Jealousy is the Spur

To honor the launch of this blog, I wanted to begin with a project that epitomizes this particular time and place. It is high summer here in the Pacific Northwest, all sun-burnished grasses, sparkling lakes, and cool evergreen woods. It is the season that compensates for those other nine months of perpetual drizzle and leaden gray. So I cast about for a symbol of summer bounty. It had to be blackberries. They are everywhere, lining country roads, sprawling across patches of wasteland, and clinging to edges of forests. And although they are not strictly Northwest natives, having jostled their way into our ecosystems with their European bearers, they are now a dominant feature of our landscape.

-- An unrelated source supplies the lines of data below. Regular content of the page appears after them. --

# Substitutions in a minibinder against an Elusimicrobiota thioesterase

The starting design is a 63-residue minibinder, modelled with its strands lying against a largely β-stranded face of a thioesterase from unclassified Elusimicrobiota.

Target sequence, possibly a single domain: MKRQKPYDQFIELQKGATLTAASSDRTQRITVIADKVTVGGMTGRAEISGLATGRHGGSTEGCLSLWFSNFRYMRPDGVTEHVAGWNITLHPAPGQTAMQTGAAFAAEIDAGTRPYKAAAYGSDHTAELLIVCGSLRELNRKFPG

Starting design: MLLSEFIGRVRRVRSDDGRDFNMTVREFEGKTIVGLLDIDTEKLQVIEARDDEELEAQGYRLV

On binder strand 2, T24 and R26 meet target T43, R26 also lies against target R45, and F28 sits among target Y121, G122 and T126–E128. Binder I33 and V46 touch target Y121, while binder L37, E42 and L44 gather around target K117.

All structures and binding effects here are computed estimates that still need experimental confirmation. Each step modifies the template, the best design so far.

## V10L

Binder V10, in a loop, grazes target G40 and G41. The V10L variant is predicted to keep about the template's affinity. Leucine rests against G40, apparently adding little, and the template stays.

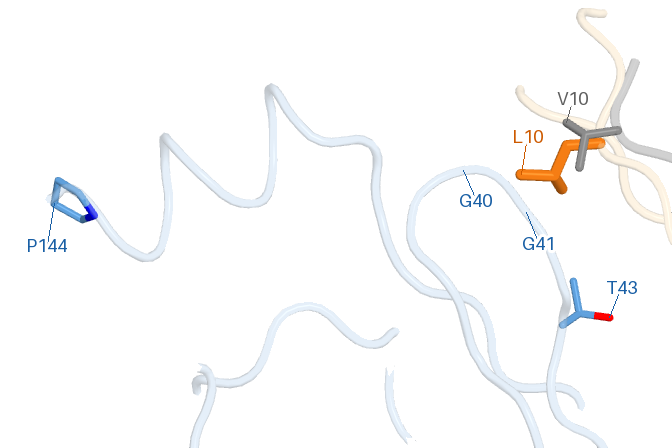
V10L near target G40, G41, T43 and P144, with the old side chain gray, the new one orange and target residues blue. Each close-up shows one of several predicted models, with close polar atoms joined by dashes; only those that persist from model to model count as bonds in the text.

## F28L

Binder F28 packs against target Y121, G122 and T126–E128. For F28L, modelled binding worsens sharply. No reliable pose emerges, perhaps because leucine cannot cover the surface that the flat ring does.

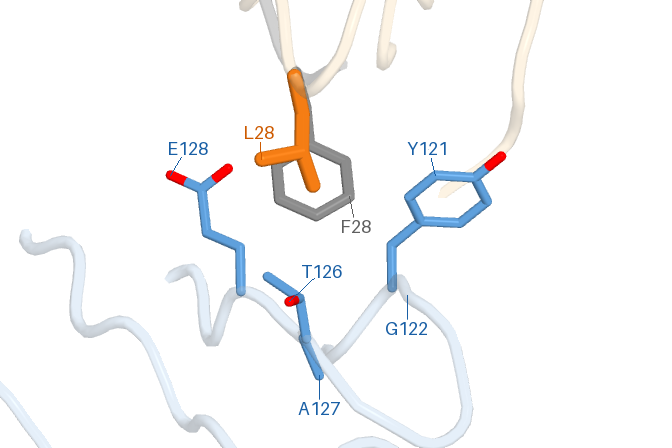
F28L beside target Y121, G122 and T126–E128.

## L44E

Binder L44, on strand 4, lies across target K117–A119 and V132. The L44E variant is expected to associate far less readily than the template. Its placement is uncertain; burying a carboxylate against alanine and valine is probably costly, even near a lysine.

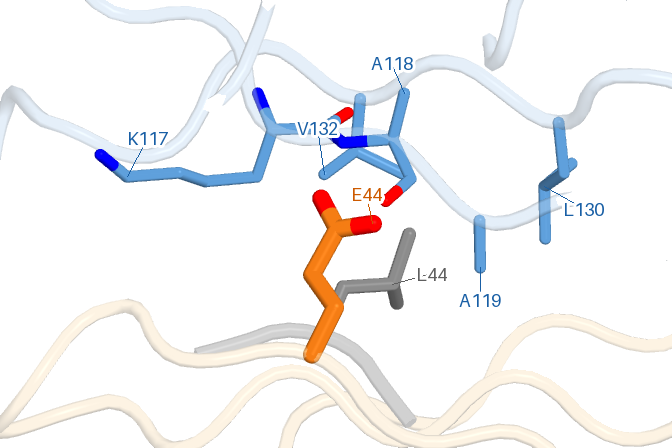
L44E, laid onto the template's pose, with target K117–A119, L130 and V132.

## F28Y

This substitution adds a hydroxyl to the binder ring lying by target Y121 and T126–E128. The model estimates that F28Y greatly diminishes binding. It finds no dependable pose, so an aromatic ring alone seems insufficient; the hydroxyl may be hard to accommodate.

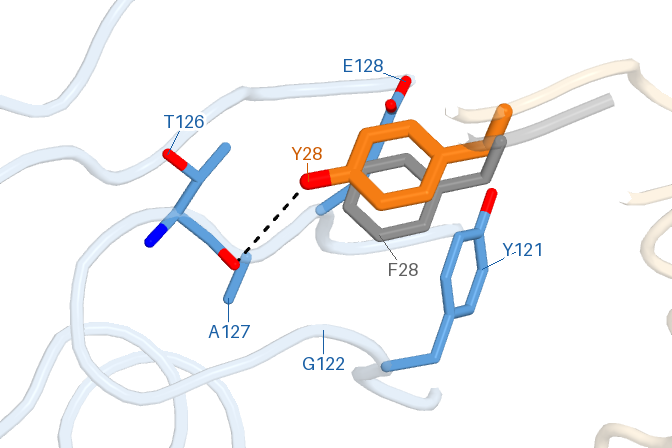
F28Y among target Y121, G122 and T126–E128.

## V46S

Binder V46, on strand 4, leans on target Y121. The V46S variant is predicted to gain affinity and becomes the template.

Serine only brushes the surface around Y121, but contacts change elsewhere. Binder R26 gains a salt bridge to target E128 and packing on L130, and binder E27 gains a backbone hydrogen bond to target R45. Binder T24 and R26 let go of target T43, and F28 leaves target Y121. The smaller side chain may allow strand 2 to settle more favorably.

If you can't beat them, you might as well eat them!

And so yesterday, after a bleary-eyed, ever so slightly hung-over start to the morning, I set out in search of the ubiquitous Himalayan blackberry. Alas, nature remained stubbornly uncooperative. The bulk of berries are were yet ripe and all I could capture, after a half hour of swearing at thorns and spiders, was a pitiful handful—hardly enough to adorn my breakfast granola.

Back to the drawing board, in this case the kitchen. I sat mulling over a suitable first project . . . something symbolic, something magnificent . . .

“Look at this, darling.” Mother came bustling over. “Look how well it rose.”

I glanced down as she held out a domed, sandy brown loaf. “That’s sourdough?” I asked, hoping it wasn’t.

“Yes! Impressive, isn’t it.”

“Fantastic.” I was seething inside, attempting to keep the jealously from my voice.

This is it. I thought. This is the bloody limit. I am the foodie in this family. I am the baker. I simply must make a better loaf than that! And just like that, fueled by envy and competitive zeal, I found my first project.

Then, with great effort I swallowed my pride and inquired with studied casualness. “So, uh, so which recipe did you use exactly?”